ENTRIES SUPPLIED

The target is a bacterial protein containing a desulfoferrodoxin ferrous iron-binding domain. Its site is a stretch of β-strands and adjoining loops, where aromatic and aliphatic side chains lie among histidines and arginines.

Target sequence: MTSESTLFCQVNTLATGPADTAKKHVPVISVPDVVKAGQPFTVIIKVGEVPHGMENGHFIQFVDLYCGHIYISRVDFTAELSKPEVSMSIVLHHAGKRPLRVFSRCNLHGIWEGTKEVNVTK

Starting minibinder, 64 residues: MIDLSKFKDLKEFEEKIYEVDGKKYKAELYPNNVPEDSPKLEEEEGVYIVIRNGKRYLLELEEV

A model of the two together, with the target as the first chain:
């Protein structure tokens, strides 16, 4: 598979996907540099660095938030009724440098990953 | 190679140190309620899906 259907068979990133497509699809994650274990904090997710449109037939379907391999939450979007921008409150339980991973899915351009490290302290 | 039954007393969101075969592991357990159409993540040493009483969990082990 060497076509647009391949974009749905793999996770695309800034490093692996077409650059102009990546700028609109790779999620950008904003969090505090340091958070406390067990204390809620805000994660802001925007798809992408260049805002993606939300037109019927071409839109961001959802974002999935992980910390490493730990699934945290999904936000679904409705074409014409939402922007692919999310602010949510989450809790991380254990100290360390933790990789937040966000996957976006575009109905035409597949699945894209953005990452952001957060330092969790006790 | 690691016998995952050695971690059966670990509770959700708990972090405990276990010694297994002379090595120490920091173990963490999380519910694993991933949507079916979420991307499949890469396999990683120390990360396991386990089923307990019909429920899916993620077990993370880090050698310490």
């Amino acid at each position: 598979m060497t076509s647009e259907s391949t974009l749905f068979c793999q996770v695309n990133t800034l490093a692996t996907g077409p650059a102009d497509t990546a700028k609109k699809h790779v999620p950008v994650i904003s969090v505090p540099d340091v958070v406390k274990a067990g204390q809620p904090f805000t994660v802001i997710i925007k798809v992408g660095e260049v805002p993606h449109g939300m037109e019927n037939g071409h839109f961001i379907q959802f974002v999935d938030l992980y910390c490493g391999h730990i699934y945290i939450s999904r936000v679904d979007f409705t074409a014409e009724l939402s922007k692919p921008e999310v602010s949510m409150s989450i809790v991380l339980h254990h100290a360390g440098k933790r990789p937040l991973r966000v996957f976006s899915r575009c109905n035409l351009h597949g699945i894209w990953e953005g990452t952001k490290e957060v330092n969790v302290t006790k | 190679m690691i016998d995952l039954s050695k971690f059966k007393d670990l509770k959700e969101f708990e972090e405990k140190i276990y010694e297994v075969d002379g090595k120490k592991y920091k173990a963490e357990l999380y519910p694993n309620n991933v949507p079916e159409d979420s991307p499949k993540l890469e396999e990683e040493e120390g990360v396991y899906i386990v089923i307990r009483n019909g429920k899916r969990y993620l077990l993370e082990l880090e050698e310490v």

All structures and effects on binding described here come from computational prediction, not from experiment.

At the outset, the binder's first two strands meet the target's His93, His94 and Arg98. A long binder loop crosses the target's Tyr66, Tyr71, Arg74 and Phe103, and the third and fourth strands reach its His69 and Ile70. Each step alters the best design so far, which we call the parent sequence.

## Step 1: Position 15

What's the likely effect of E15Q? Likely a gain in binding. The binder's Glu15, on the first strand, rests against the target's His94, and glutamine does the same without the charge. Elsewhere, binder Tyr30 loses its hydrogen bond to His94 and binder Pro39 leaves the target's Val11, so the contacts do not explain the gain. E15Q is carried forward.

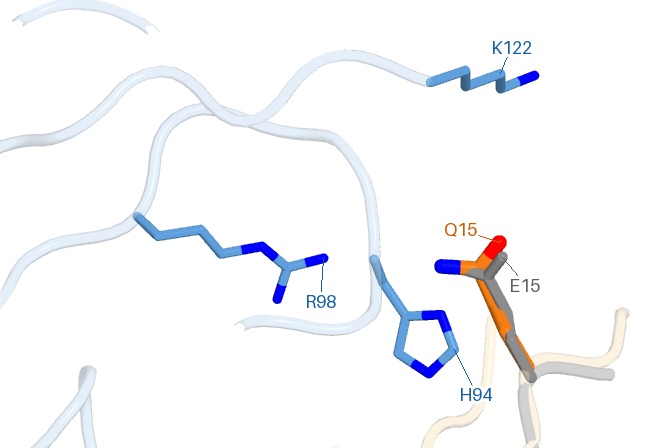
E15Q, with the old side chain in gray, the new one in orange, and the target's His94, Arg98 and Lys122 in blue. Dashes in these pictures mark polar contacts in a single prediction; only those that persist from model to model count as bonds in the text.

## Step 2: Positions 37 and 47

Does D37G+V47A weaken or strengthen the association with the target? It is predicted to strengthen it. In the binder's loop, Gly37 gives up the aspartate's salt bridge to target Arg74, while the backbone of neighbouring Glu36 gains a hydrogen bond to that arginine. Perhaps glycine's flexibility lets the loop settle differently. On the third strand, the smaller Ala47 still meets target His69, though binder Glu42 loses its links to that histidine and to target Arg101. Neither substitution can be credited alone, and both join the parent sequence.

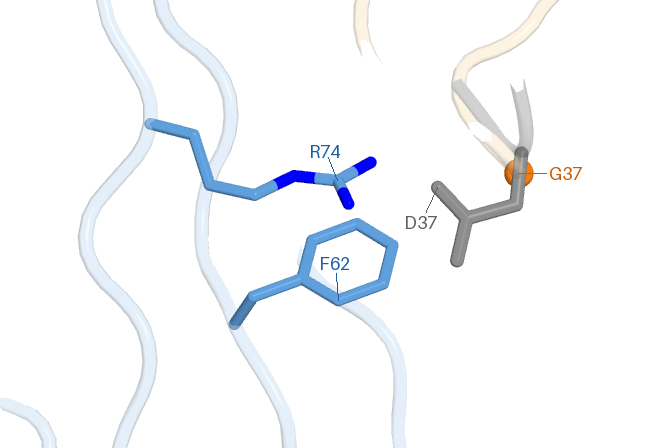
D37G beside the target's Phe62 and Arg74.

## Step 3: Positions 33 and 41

WHAT IS EXPECTED
Reproduce exactly, and only, the part of the entries above that runs from the line with "Does D37G+V47A weaken" to the last line, both included. Pictures stay out.

SOLUTION TO THE PROBLEM
Does D37G+V47A weaken or strengthen the association with the target? It is predicted to strengthen it. In the binder's loop, Gly37 gives up the aspartate's salt bridge to target Arg74, while the backbone of neighbouring Glu36 gains a hydrogen bond to that arginine. Perhaps glycine's flexibility lets the loop settle differently. On the third strand, the smaller Ala47 still meets target His69, though binder Glu42 loses its links to that histidine and to target Arg101. Neither substitution can be credited alone, and both join the parent sequence.

D37G beside the target's Phe62 and Arg74.

## Step 3: Positions 33 and 41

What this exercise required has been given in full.